On June 12, 1940 (p.90, my translation):

[…] the Master came in. This manifestation appeared first as a human hand covered with a veil, imitating a human figure. Then it increased in size and luminosity until it came txo a height of about 1.5 meters. Only the head and bust could only be seen. It was covered in a bluish white veil which I touched with my face. It gave me the impression of being a cotton fabric… It gave me a large glass of water to drink… It put flowers in our hands, it gave us a perfumed air, and when luminous blobs passed near my face I perceived the smell of phosphorous.”

On June 22, 1941 (my translation, p. 92):

“In front of all of us, Amajur left on the wall an inscription that said: Go forward. Upon request, he gave fluid to a magnolia and then he began to cut the petals. One by one these were deposited in the mouths of the participants.”

And so on. Séance after séance after séance–96 in all–with sparks, music, levitations, ectoplasmic this & that, perfumes, flowers, and frequent appearances not only by Master Amajur and sundry others, but also a childlike spirit, “Botitas” (Little Boots), who would tug on the participants’ pant legs. 

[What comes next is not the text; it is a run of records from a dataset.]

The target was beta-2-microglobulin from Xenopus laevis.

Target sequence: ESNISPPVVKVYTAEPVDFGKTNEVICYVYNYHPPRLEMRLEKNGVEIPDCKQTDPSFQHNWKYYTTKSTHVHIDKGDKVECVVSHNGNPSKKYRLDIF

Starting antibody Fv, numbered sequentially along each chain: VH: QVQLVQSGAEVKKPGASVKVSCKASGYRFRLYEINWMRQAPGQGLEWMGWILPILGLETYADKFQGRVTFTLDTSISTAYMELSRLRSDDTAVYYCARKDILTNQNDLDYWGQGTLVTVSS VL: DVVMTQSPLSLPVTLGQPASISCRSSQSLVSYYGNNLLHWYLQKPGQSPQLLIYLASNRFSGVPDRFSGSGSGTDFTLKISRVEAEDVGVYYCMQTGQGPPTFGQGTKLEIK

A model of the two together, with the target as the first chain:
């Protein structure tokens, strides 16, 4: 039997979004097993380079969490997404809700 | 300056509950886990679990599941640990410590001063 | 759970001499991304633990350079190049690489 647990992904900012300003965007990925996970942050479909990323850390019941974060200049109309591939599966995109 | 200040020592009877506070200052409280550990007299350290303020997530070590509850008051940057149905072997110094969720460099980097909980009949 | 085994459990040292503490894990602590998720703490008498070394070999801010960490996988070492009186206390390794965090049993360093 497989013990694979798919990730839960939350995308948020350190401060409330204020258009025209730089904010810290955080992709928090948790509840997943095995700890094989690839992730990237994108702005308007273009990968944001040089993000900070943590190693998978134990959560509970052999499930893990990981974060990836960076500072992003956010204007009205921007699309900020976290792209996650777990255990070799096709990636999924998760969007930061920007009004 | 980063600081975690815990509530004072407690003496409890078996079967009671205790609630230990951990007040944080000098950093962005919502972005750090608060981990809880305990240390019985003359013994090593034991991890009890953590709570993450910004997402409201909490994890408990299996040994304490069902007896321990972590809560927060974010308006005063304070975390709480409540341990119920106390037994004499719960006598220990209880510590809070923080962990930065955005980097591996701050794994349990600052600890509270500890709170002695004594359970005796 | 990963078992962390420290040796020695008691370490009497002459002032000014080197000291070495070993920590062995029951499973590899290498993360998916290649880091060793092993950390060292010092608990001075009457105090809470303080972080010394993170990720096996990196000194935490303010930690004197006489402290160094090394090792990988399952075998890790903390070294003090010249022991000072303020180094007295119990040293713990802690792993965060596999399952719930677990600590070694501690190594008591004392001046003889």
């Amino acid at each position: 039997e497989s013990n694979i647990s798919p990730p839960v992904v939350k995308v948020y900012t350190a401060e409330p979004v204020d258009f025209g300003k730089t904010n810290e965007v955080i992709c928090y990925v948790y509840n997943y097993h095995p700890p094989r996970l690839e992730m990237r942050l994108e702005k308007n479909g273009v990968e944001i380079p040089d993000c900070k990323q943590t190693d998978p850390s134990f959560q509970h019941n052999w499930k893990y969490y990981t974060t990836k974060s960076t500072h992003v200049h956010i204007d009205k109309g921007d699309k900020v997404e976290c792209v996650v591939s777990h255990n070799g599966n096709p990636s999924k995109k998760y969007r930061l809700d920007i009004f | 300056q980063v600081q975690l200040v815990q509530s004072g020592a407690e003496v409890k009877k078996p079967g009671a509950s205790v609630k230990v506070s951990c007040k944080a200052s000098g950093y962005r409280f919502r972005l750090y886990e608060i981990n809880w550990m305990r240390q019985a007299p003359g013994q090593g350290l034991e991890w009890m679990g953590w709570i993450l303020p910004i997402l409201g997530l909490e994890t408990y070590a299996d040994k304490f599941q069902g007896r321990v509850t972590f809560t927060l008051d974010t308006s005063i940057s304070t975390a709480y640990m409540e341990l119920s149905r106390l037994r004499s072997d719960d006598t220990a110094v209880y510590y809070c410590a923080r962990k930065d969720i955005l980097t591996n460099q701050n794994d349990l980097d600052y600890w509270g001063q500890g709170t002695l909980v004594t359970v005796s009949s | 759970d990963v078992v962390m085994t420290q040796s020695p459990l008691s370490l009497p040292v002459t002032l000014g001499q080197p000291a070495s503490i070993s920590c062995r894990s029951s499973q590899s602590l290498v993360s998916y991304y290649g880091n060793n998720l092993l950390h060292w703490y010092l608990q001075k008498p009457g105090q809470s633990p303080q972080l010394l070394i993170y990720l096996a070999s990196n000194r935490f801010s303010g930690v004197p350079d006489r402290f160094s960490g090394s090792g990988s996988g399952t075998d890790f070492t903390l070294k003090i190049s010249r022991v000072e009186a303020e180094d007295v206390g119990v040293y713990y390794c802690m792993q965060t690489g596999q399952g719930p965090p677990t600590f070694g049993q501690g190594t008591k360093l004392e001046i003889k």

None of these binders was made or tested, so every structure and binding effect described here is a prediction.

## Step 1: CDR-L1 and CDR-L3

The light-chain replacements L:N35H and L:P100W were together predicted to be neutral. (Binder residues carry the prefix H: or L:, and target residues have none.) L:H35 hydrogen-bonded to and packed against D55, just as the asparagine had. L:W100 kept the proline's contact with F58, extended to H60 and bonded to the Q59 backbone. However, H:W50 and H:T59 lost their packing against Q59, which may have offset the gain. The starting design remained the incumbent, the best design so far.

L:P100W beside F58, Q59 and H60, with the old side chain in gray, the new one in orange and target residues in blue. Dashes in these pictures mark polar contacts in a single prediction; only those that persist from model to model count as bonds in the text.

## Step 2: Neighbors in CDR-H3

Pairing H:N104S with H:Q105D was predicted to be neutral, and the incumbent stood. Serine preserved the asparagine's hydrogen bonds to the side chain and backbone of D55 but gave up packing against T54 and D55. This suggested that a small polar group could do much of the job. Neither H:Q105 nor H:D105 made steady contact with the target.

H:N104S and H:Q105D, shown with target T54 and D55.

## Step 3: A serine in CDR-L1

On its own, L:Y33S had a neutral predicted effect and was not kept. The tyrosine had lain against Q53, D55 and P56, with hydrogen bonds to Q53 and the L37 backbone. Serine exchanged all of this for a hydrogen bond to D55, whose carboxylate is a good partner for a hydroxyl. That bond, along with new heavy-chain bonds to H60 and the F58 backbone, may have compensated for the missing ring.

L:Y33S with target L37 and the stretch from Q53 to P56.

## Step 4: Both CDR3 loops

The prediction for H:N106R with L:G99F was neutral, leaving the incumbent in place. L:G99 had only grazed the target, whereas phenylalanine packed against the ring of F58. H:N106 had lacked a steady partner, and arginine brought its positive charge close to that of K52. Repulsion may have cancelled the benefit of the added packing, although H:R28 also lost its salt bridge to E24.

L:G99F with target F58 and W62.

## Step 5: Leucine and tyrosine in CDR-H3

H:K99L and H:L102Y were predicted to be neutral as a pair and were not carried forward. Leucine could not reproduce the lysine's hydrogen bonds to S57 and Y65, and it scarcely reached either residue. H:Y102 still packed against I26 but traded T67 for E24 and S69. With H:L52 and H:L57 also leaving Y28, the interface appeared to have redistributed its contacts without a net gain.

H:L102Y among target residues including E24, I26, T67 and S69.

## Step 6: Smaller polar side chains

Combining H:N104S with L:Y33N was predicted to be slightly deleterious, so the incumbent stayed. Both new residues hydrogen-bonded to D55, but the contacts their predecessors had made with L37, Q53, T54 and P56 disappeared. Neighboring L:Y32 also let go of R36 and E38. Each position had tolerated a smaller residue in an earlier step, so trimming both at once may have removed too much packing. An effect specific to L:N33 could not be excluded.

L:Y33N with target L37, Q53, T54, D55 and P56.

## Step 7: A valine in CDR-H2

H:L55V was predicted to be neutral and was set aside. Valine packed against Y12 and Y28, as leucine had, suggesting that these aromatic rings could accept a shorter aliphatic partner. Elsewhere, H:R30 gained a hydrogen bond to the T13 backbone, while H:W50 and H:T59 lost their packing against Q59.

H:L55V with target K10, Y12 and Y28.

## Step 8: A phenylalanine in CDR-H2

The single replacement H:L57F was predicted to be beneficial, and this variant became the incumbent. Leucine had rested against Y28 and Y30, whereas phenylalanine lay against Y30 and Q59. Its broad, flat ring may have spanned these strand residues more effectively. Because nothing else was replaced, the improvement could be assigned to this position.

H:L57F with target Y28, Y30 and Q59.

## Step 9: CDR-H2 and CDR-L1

Photographing Master Amajur

Close up of “Master Amajur” From the cover of Una ventana al mundo invisible

Skipping ahead to the séance of June 17, 1943– which Plutarco Elías Calles attended– Master Amajur has agreed to pose for a photograph. At first this doesn’t work; the photographer only captures a hand and then, suddenly, falls into convulsions. But then, after some further bizarre phenomena and friendly intervention by the spirit Dr. del Castillo, the photograph is achieved (p. 194, my translation):

“According to Mrs. Padilla [wife of Ezequiel Padilla, ex Minister of Foreign Relations, also in attendance on this occasion], and in agreement with all the other participants, at the moment of the explosion or flash from the photographer’s lamp, in the shadow could be seen the complete figure of the master, as if a statue of about 2 meters covered in a cloak, from head to foot. It was also noted that Master Amajur received a powerful shock and on asking him if he would permit another photograph to be taken, he said no.”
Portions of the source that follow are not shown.